== Information provided ==
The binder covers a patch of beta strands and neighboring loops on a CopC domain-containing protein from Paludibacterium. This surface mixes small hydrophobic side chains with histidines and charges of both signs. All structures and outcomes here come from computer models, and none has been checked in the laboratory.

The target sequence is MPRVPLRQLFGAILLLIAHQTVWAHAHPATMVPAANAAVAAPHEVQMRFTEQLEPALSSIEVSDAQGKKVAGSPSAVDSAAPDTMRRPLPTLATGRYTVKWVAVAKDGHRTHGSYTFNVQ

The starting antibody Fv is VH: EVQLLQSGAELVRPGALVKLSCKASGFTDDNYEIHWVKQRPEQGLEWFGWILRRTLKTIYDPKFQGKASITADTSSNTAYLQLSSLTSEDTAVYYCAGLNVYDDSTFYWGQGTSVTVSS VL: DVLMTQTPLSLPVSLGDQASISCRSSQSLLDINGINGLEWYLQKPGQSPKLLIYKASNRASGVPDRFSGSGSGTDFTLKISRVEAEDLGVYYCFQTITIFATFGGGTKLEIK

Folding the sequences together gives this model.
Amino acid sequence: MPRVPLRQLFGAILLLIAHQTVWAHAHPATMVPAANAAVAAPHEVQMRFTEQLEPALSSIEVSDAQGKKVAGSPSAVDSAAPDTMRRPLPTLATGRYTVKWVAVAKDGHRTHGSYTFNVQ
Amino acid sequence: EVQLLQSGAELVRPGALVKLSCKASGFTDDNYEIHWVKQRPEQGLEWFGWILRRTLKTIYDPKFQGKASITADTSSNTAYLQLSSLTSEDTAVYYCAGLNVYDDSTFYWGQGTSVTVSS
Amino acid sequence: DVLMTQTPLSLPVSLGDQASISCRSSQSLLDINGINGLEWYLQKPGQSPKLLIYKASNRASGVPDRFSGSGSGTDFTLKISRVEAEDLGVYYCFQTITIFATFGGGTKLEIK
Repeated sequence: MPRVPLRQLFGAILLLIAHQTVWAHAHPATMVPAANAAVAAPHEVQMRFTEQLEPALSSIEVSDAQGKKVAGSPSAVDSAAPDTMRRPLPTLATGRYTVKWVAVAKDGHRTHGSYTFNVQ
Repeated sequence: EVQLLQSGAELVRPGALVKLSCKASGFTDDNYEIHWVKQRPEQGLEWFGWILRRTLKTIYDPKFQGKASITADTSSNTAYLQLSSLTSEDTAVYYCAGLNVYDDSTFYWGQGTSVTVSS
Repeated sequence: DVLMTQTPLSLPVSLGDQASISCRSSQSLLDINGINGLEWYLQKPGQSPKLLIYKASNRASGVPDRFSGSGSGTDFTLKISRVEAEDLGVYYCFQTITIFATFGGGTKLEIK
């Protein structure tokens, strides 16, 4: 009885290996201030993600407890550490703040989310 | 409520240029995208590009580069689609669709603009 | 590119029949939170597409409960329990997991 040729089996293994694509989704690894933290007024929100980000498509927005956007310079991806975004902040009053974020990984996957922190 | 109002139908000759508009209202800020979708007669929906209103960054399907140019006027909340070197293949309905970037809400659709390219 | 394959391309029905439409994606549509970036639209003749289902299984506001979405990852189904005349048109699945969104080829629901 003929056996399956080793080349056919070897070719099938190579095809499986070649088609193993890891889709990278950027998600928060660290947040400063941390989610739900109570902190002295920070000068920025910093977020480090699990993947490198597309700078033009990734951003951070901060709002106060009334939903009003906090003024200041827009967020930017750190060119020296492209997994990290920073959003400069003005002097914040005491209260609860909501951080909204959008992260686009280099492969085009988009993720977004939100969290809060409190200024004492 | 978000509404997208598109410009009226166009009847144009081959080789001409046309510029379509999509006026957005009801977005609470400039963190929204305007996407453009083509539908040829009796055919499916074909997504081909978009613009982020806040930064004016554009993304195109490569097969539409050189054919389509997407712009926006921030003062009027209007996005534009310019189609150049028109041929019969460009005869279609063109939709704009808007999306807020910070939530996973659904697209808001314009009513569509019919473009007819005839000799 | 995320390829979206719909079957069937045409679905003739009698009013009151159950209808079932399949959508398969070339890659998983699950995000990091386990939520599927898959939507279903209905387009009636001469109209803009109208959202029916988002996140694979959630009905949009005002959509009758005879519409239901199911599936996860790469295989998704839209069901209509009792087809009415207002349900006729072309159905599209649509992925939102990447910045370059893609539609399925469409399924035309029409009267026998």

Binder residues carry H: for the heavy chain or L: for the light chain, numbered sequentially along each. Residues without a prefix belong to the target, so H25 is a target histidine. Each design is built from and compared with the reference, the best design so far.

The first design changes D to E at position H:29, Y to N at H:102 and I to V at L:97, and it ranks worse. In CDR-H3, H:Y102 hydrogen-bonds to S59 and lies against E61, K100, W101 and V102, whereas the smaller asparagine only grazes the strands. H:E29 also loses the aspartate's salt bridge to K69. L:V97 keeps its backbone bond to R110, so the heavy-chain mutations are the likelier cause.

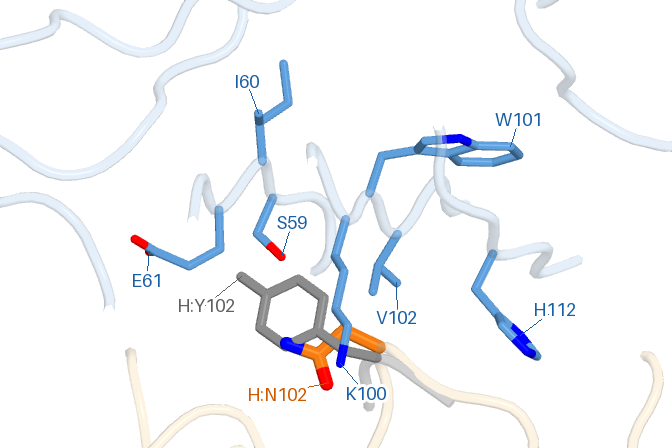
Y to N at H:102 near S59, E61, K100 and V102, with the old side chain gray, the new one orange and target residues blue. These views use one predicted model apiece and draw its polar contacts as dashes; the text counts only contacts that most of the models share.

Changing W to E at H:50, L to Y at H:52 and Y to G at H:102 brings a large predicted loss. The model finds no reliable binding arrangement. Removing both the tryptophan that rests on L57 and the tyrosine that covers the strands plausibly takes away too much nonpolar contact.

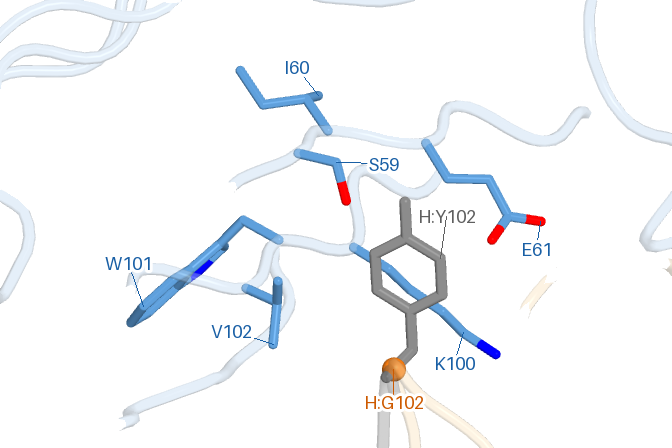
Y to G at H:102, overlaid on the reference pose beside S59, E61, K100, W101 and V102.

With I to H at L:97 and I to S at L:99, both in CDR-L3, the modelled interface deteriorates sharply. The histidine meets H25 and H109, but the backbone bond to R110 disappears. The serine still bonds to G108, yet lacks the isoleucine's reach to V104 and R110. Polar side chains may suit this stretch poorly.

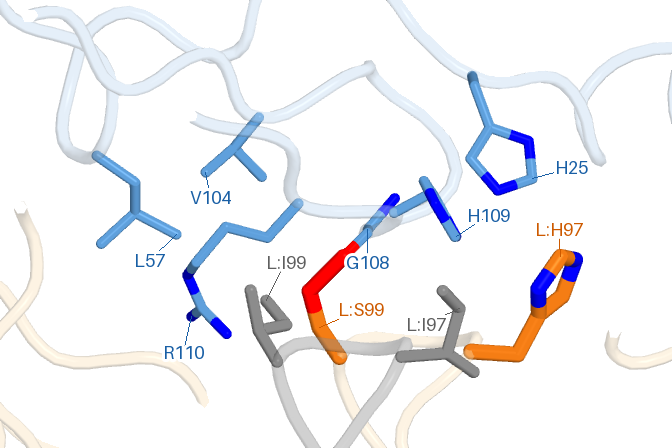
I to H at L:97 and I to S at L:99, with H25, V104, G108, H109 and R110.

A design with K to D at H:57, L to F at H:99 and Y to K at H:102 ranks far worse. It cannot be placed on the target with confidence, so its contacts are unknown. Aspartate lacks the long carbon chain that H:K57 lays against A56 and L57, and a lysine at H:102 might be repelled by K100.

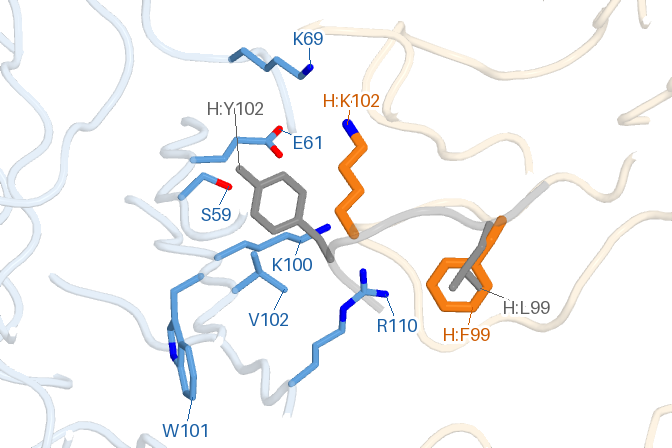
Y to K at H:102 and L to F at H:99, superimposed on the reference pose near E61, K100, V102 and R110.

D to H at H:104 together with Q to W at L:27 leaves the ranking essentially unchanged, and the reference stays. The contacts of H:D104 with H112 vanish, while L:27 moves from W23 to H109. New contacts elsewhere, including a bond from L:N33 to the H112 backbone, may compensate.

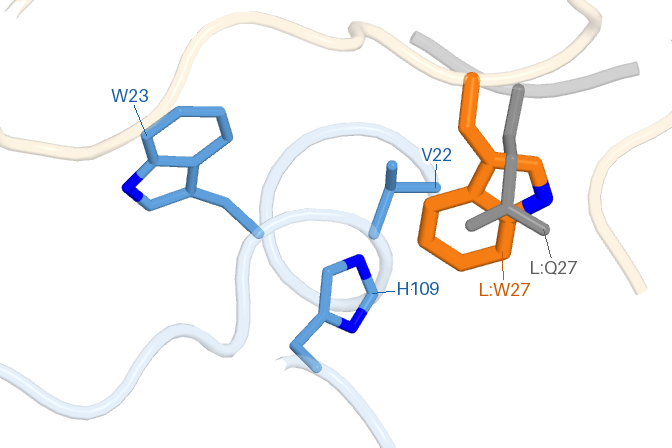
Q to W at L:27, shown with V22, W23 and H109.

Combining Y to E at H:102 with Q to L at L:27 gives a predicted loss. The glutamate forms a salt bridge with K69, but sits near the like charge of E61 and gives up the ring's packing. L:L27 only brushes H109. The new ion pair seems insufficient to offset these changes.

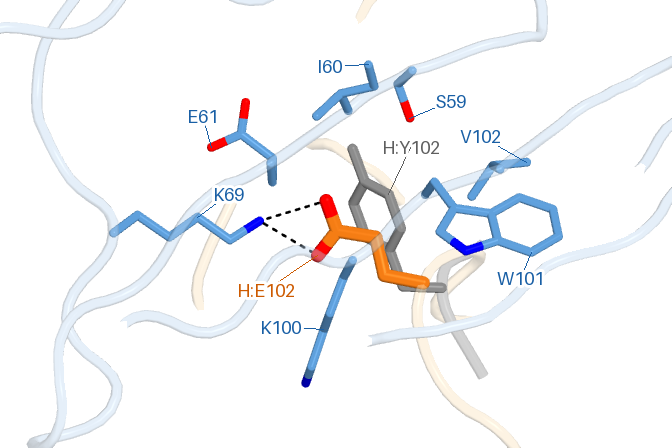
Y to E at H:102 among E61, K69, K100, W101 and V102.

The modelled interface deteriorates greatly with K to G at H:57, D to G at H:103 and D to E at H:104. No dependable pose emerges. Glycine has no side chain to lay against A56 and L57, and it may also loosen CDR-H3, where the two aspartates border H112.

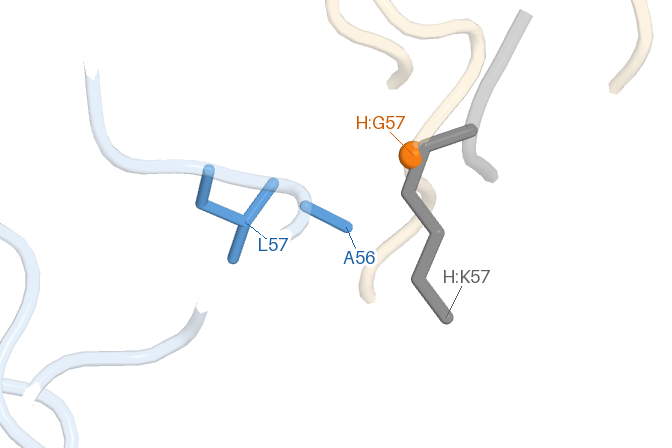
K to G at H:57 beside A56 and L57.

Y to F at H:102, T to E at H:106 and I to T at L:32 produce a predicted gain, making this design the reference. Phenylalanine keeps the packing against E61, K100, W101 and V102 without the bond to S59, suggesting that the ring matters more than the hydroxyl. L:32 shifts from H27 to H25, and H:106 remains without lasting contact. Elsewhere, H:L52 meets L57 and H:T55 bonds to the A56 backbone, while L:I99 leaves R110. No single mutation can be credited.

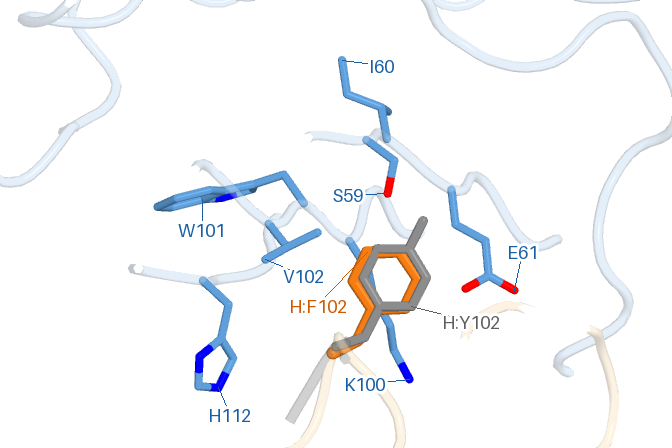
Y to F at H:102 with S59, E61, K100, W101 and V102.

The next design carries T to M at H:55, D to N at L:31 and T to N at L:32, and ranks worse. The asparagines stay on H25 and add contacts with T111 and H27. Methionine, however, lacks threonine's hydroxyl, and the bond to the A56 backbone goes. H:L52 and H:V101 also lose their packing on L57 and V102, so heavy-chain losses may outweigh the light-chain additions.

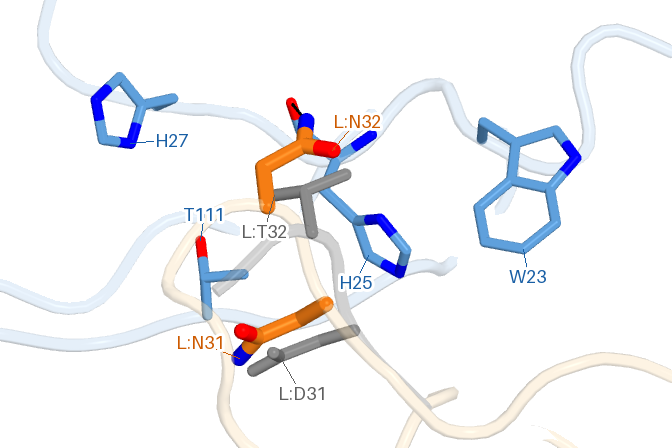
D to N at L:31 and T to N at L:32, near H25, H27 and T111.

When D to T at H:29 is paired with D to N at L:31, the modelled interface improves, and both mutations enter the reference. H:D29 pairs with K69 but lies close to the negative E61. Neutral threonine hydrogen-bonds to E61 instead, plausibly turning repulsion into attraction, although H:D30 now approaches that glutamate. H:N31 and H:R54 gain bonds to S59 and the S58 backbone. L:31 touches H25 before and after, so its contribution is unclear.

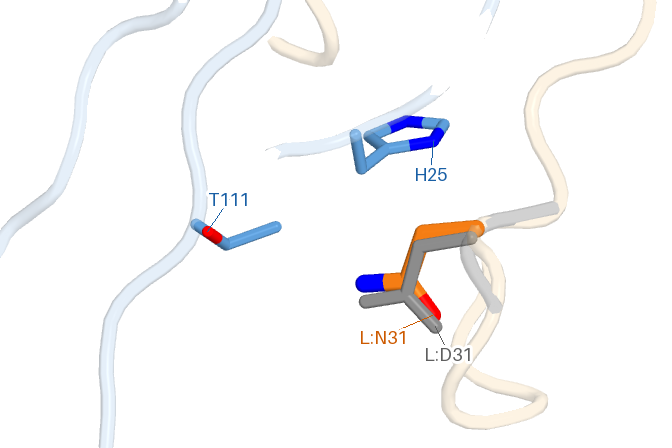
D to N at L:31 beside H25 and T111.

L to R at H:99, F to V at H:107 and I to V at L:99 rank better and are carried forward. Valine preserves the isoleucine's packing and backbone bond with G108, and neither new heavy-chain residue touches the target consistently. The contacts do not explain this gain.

== Work to complete ==
Copy word for word the lines of the records above from the one with "Y to N at H:102 near" up to and including the one with "With I to H". Skip the pictures.

== Worked solution ==
Y to N at H:102 near S59, E61, K100 and V102, with the old side chain gray, the new one orange and target residues blue. These views use one predicted model apiece and draw its polar contacts as dashes; the text counts only contacts that most of the models share.

Changing W to E at H:50, L to Y at H:52 and Y to G at H:102 brings a large predicted loss. The model finds no reliable binding arrangement. Removing both the tryptophan that rests on L57 and the tyrosine that covers the strands plausibly takes away too much nonpolar contact.

Y to G at H:102, overlaid on the reference pose beside S59, E61, K100, W101 and V102.

With I to H at L:97 and I to S at L:99, both in CDR-L3, the modelled interface deteriorates sharply. The histidine meets H25 and H109, but the backbone bond to R110 disappears. The serine still bonds to G108, yet lacks the isoleucine's reach to V104 and R110. Polar side chains may suit this stretch poorly.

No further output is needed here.